**Data shown**
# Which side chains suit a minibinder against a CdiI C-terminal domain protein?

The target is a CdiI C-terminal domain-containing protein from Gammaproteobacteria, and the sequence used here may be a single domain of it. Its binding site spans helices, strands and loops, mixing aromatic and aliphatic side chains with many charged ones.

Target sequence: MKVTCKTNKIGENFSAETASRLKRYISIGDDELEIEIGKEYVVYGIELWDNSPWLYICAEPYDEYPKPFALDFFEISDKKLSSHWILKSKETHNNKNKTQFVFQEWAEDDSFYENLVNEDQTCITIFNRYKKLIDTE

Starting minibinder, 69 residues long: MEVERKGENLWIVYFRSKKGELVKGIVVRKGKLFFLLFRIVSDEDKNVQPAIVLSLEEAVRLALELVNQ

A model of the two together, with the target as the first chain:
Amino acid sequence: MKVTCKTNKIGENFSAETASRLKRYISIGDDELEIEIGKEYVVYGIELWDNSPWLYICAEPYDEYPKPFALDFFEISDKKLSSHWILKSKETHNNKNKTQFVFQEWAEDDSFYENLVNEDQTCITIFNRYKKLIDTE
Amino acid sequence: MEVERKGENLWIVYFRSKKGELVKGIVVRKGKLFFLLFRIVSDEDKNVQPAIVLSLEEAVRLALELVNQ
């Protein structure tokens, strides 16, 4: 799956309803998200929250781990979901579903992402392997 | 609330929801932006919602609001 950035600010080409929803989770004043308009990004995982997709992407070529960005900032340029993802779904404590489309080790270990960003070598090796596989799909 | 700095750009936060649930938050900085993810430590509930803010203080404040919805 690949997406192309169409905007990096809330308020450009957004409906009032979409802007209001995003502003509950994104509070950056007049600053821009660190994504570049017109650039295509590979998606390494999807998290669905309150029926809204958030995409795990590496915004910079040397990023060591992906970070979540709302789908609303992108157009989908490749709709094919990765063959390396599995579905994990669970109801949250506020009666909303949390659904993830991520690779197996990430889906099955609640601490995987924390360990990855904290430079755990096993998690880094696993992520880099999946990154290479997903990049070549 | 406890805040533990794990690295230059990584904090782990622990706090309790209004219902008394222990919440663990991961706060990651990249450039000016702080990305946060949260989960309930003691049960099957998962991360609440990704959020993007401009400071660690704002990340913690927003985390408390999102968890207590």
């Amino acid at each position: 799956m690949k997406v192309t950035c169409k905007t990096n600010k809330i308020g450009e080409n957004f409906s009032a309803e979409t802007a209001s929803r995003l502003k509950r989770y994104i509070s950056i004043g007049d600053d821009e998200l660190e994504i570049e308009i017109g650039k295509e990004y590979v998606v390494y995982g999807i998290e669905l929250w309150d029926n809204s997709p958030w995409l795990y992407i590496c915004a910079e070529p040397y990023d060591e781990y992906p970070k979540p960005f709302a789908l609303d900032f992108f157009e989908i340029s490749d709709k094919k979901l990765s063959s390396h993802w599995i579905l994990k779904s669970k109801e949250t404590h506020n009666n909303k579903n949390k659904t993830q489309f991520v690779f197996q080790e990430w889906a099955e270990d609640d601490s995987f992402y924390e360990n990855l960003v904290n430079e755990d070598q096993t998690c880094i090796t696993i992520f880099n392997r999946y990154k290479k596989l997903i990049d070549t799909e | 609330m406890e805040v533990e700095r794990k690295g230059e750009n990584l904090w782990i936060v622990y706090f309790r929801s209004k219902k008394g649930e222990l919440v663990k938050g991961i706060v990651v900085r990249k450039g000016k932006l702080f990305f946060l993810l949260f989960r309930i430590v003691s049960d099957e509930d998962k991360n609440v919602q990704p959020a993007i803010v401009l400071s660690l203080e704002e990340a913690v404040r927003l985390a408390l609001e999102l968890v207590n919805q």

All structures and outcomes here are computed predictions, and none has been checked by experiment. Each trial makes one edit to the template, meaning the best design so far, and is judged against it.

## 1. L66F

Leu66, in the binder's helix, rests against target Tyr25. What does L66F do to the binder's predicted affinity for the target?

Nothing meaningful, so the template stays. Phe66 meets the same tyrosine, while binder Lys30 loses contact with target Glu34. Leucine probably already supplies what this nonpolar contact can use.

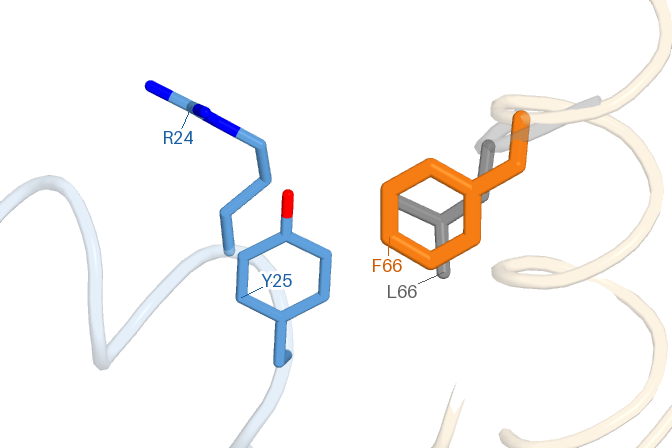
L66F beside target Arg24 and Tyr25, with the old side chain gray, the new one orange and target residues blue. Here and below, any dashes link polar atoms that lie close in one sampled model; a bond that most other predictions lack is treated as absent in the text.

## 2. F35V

**Exercise**
Would you copy, unchanged, the stretch of the records above that begins at the line containing "Starting minibinder, 69" and ends at the line containing "structure tokens, strides", and only that?

**Answer for the task**
Starting minibinder, 69 residues long: MEVERKGENLWIVYFRSKKGELVKGIVVRKGKLFFLLFRIVSDEDKNVQPAIVLSLEEAVRLALELVNQ

A model of the two together, with the target as the first chain:
Amino acid sequence: MKVTCKTNKIGENFSAETASRLKRYISIGDDELEIEIGKEYVVYGIELWDNSPWLYICAEPYDEYPKPFALDFFEISDKKLSSHWILKSKETHNNKNKTQFVFQEWAEDDSFYENLVNEDQTCITIFNRYKKLIDTE
Amino acid sequence: MEVERKGENLWIVYFRSKKGELVKGIVVRKGKLFFLLFRIVSDEDKNVQPAIVLSLEEAVRLALELVNQ
């Protein structure tokens, strides 16, 4: 799956309803998200929250781990979901579903992402392997 | 609330929801932006919602609001 950035600010080409929803989770004043308009990004995982997709992407070529960005900032340029993802779904404590489309080790270990960003070598090796596989799909 | 700095750009936060649930938050900085993810430590509930803010203080404040919805 690949997406192309169409905007990096809330308020450009957004409906009032979409802007209001995003502003509950994104509070950056007049600053821009660190994504570049017109650039295509590979998606390494999807998290669905309150029926809204958030995409795990590496915004910079040397990023060591992906970070979540709302789908609303992108157009989908490749709709094919990765063959390396599995579905994990669970109801949250506020009666909303949390659904993830991520690779197996990430889906099955609640601490995987924390360990990855904290430079755990096993998690880094696993992520880099999946990154290479997903990049070549 | 406890805040533990794990690295230059990584904090782990622990706090309790209004219902008394222990919440663990991961706060990651990249450039000016702080990305946060949260989960309930003691049960099957998962991360609440990704959020993007401009400071660690704002990340913690927003985390408390999102968890207590």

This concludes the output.